The events are canceled and fell indefinitely. However, this instability has also spread to education. The San Francisco Art Institute announced that due to its financial debt, it is uncertain if the school could continue operating after graduation in May.
On March 23, the school sent an email to all students and school staff, about stop admitting a class of new students for the fall of 2020 as the financial difficulties. Students are going to receive the credit of the 2020 spring semester and graduating students can expect to receive their degrees in May as scheduled. This would lead to layoffs of faculty and staff members.
The school’s president, Gordon Knox, and chair of its board of trustees, Pam Rorke Levy said that the plan of negotiations with “two of the Bay Area’s finest institutions of higher learning” had been stopped as unfolding Covid-19 pandemic. The school promised to continue to find if there is a strategic partnership, but be realistic that this will not happen any time soon in the face of an unprecedented global pandemic.
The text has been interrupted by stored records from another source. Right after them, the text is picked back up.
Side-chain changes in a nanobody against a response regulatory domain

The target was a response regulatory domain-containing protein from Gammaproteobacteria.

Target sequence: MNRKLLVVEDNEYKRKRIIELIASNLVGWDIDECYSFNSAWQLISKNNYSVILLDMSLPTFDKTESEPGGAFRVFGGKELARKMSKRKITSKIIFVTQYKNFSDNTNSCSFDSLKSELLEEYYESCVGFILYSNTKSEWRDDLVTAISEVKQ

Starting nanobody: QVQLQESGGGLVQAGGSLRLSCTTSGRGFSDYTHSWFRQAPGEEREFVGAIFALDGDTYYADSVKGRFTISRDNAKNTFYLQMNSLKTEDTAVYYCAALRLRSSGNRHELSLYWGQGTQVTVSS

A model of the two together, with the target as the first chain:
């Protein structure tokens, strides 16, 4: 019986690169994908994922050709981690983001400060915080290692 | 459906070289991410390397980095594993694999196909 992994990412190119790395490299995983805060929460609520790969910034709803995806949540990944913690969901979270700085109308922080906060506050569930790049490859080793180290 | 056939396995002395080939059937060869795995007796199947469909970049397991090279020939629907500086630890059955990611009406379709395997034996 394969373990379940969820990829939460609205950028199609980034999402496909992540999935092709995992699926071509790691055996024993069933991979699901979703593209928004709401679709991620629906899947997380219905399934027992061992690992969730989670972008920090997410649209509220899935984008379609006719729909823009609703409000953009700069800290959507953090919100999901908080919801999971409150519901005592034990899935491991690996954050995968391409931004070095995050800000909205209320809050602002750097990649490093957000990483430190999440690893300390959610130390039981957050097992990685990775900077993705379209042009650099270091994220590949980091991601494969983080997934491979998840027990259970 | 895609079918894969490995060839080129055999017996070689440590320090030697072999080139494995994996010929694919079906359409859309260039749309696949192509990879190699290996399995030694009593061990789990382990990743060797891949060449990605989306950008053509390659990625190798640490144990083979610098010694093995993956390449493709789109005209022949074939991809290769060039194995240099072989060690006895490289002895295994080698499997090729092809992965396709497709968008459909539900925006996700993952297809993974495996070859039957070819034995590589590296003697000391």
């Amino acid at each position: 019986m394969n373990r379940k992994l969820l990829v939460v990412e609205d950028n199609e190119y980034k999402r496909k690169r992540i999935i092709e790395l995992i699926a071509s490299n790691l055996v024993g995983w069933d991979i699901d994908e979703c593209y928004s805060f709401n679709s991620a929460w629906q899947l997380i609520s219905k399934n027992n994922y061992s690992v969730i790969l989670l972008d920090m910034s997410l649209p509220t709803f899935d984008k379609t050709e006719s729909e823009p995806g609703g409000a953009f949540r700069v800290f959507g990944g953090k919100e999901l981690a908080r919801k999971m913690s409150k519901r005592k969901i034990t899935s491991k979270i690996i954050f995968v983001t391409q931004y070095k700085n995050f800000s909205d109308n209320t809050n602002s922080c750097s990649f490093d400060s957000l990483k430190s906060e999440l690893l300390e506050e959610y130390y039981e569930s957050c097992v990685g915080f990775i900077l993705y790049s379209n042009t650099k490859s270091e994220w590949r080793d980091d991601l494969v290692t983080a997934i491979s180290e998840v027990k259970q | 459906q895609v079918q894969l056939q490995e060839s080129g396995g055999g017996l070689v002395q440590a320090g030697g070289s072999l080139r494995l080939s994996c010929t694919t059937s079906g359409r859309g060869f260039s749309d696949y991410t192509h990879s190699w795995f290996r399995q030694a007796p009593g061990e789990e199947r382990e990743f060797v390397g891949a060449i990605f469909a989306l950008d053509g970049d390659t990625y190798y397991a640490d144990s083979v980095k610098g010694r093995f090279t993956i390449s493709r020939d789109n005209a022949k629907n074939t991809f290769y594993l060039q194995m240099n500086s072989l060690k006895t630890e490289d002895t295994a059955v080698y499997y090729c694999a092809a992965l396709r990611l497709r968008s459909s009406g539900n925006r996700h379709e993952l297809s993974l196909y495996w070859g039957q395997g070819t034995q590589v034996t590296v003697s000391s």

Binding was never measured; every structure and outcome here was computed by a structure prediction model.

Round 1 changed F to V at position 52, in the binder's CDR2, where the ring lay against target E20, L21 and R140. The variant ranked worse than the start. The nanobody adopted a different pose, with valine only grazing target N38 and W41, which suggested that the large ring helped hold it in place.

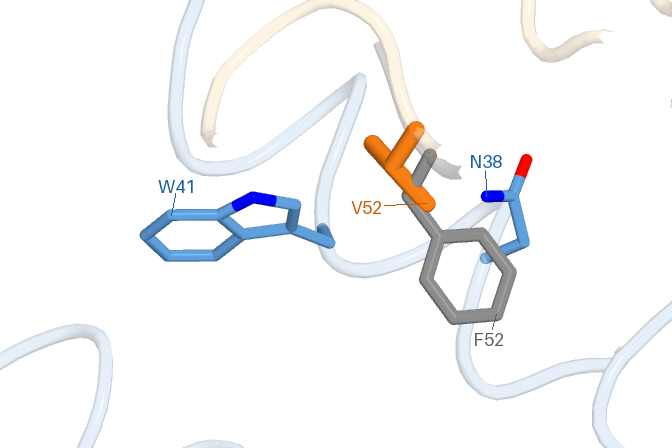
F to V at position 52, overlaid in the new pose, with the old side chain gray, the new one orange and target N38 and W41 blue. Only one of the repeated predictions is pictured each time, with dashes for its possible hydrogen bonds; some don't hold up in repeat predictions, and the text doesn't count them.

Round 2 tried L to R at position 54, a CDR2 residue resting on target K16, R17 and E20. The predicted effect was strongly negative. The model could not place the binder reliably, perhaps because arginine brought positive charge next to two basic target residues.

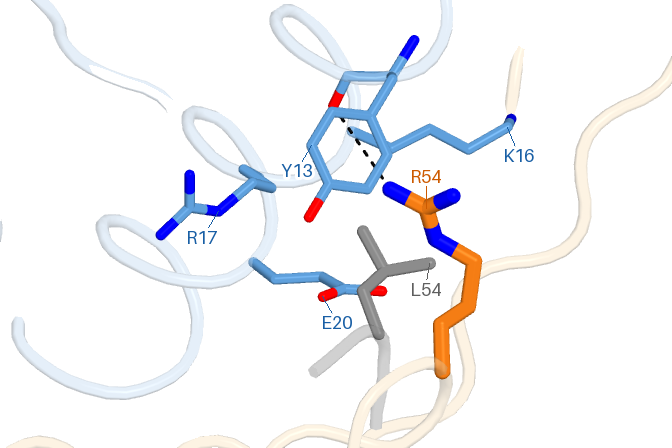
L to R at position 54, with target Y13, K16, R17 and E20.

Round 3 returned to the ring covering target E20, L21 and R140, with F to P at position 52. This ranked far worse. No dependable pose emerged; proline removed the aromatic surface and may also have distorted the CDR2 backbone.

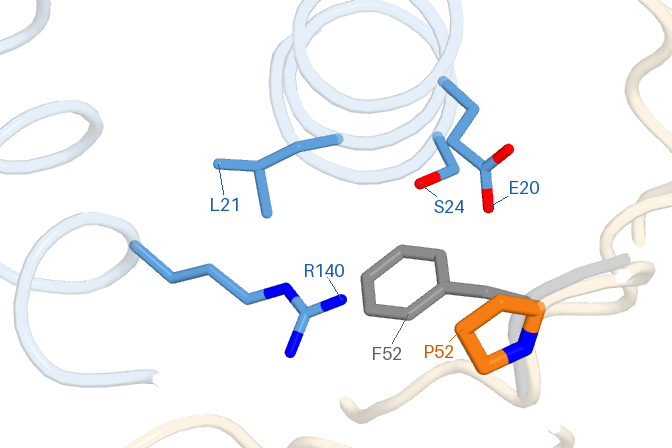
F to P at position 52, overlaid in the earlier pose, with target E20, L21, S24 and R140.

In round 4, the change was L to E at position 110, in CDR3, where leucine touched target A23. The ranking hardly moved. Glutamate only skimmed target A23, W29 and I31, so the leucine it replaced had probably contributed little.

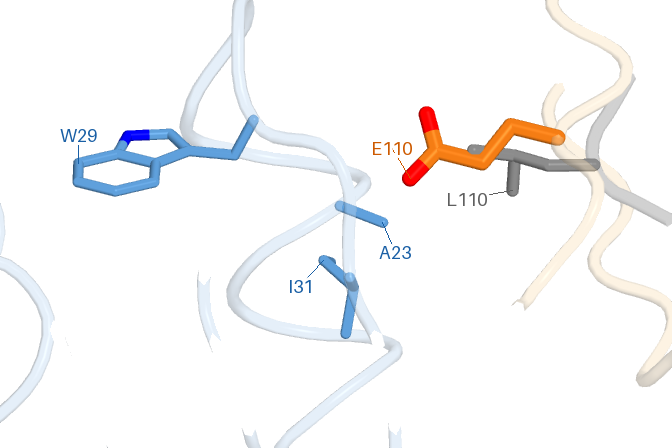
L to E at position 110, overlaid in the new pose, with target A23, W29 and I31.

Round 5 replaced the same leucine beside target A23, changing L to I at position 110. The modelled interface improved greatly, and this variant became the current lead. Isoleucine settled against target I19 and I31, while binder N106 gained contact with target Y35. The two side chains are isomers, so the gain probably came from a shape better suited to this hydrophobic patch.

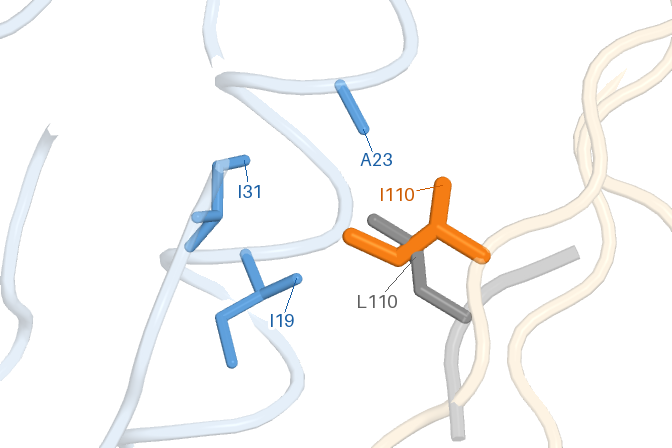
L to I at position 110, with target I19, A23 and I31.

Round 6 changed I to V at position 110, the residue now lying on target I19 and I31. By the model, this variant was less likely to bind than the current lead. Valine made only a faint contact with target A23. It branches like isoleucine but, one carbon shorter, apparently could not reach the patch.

Although no one mentioned closing the school officially, the drastic will be a blow to the whole American art school. Found in 1871, San Francisco Art Institute is one of the oldest art schools in the continent and the only one that aims to focus on contemporary art. Famous artist alumni such as Annie Leibovitz, Kehinde Wiley, Catherine Opi. Also, the school joined many historical movements like the Bay Area Figurative Movement and Mission School, which present an innovative and enlightened role model to all the art institute in the world.
“Today we as an institution are facing a new set of challenges that will force us to evolve, and in the months and years ahead our goal will be to reinvent ourselves once again, perhaps taking a new form for a new era,” Knox and Levy wrote in their open letter.